Given data below:

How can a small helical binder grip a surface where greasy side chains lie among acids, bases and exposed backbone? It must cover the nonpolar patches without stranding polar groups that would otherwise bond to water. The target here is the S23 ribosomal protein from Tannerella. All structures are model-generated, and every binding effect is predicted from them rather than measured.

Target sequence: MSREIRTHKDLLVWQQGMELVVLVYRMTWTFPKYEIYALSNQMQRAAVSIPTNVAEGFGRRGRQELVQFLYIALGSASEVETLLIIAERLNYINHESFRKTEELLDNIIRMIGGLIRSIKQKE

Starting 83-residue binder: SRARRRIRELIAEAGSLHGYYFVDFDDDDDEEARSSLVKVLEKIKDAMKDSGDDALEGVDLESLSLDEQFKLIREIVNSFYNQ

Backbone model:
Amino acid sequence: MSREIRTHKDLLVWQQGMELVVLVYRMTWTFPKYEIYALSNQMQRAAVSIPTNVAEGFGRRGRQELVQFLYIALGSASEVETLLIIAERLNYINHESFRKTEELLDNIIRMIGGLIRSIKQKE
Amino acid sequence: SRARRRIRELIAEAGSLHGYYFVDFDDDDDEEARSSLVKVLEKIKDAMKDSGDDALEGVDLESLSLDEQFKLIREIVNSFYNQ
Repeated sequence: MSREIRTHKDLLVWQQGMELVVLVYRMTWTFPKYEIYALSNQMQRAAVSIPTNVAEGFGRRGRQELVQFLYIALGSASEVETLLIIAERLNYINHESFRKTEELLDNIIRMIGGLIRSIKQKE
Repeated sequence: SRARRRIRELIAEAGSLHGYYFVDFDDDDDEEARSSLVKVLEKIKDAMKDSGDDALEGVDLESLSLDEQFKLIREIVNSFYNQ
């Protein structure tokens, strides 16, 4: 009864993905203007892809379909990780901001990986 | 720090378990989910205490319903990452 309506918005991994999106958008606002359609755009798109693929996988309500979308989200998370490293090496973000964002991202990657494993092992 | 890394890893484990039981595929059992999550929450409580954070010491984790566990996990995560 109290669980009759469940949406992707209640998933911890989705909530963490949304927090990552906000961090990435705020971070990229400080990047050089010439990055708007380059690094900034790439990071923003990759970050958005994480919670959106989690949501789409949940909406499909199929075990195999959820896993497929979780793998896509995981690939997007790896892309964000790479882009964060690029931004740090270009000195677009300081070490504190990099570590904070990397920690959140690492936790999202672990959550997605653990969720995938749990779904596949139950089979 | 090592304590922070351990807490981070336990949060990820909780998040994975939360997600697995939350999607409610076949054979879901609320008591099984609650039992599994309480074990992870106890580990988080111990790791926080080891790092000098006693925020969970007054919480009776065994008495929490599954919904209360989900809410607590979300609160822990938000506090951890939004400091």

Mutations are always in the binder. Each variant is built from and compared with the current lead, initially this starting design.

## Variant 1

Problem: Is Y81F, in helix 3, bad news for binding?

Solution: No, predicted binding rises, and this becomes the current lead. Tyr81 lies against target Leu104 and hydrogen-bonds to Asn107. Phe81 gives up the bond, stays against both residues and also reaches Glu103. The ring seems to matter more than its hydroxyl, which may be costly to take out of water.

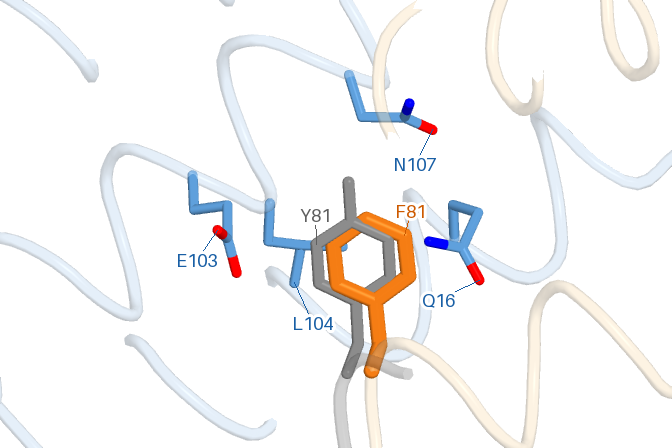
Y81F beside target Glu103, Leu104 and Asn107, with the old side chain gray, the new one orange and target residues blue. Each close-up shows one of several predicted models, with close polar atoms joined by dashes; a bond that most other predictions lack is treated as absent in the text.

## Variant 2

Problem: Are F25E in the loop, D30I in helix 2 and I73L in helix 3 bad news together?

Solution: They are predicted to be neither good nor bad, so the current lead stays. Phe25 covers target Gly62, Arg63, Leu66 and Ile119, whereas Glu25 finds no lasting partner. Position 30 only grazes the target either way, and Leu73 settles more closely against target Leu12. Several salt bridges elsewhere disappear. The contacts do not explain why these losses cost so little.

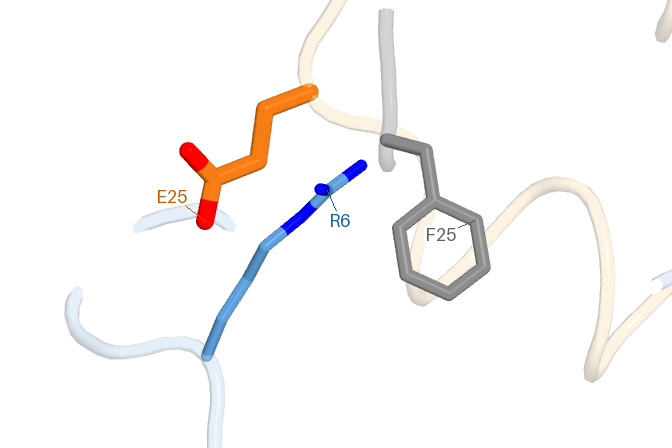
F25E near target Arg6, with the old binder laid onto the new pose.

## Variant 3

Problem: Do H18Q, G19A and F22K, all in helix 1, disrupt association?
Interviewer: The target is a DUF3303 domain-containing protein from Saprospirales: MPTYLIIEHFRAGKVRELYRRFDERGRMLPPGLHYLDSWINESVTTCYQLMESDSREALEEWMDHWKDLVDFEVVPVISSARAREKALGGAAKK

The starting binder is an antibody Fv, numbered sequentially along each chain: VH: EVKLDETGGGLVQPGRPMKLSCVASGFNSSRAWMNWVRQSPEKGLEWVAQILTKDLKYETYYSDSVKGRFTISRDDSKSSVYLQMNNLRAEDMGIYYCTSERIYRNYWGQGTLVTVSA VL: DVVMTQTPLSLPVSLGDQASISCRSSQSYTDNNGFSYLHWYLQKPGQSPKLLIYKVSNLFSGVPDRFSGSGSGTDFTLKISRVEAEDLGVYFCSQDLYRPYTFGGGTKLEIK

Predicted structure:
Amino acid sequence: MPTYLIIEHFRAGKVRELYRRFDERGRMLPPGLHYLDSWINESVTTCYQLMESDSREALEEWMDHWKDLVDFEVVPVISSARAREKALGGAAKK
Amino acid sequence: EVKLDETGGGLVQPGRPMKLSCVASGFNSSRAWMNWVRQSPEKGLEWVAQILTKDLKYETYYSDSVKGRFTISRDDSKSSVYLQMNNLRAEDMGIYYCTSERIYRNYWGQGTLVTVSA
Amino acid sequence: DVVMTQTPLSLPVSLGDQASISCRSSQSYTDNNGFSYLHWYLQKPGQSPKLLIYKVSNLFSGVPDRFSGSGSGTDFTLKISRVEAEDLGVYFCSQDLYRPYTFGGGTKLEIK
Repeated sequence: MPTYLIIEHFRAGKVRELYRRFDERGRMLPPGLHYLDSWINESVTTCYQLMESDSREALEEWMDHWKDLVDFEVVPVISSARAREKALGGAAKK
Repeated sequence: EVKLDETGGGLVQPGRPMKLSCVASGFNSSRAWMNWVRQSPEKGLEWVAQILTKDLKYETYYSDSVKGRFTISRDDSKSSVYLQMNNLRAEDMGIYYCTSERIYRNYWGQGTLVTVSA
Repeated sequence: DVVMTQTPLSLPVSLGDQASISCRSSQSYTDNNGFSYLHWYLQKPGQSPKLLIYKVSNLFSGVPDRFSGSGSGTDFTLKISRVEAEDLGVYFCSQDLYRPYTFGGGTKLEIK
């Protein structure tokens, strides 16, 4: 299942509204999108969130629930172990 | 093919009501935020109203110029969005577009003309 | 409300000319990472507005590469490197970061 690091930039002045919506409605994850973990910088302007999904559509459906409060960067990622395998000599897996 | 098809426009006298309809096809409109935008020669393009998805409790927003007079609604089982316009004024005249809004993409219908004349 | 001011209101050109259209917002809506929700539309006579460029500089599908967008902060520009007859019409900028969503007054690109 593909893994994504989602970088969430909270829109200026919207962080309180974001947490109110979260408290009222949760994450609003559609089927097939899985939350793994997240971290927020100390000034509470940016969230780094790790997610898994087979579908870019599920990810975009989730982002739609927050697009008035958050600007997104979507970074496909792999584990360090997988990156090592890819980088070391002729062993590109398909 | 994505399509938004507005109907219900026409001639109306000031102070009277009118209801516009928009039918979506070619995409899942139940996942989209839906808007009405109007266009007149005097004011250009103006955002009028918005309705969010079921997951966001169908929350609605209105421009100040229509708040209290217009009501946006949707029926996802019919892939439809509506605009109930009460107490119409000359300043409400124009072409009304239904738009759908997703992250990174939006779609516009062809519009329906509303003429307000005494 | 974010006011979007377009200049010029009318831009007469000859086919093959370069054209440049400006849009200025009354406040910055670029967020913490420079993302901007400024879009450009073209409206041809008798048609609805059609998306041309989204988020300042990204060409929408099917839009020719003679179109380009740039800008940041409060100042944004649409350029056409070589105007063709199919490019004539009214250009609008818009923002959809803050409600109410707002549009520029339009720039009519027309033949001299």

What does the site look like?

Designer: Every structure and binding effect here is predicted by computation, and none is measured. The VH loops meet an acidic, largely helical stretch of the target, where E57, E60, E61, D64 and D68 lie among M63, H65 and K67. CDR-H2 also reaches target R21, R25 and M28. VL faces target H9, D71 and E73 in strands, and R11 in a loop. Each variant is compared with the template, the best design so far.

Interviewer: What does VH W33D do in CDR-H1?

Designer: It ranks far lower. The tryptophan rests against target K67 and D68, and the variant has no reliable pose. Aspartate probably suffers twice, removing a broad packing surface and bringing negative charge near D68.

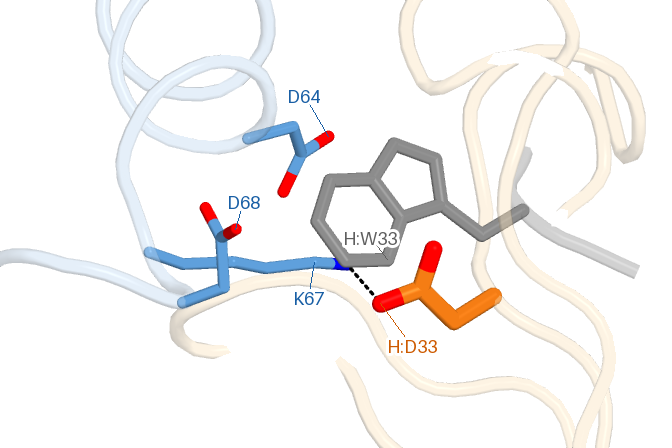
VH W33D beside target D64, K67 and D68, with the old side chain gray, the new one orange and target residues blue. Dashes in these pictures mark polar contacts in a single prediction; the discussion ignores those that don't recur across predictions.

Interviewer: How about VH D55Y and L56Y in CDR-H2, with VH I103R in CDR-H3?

End of Given data.

-- What to produce --
Write each line exactly as it appears, from the line that holds "Interviewer: What does VH W33D do in CDR-H1?" through the closing line of the data above, and leave every picture out.

-- Output --
Interviewer: What does VH W33D do in CDR-H1?

Designer: It ranks far lower. The tryptophan rests against target K67 and D68, and the variant has no reliable pose. Aspartate probably suffers twice, removing a broad packing surface and bringing negative charge near D68.

VH W33D beside target D64, K67 and D68, with the old side chain gray, the new one orange and target residues blue. Dashes in these pictures mark polar contacts in a single prediction; the discussion ignores those that don't recur across predictions.

Interviewer: How about VH D55Y and L56Y in CDR-H2, with VH I103R in CDR-H3?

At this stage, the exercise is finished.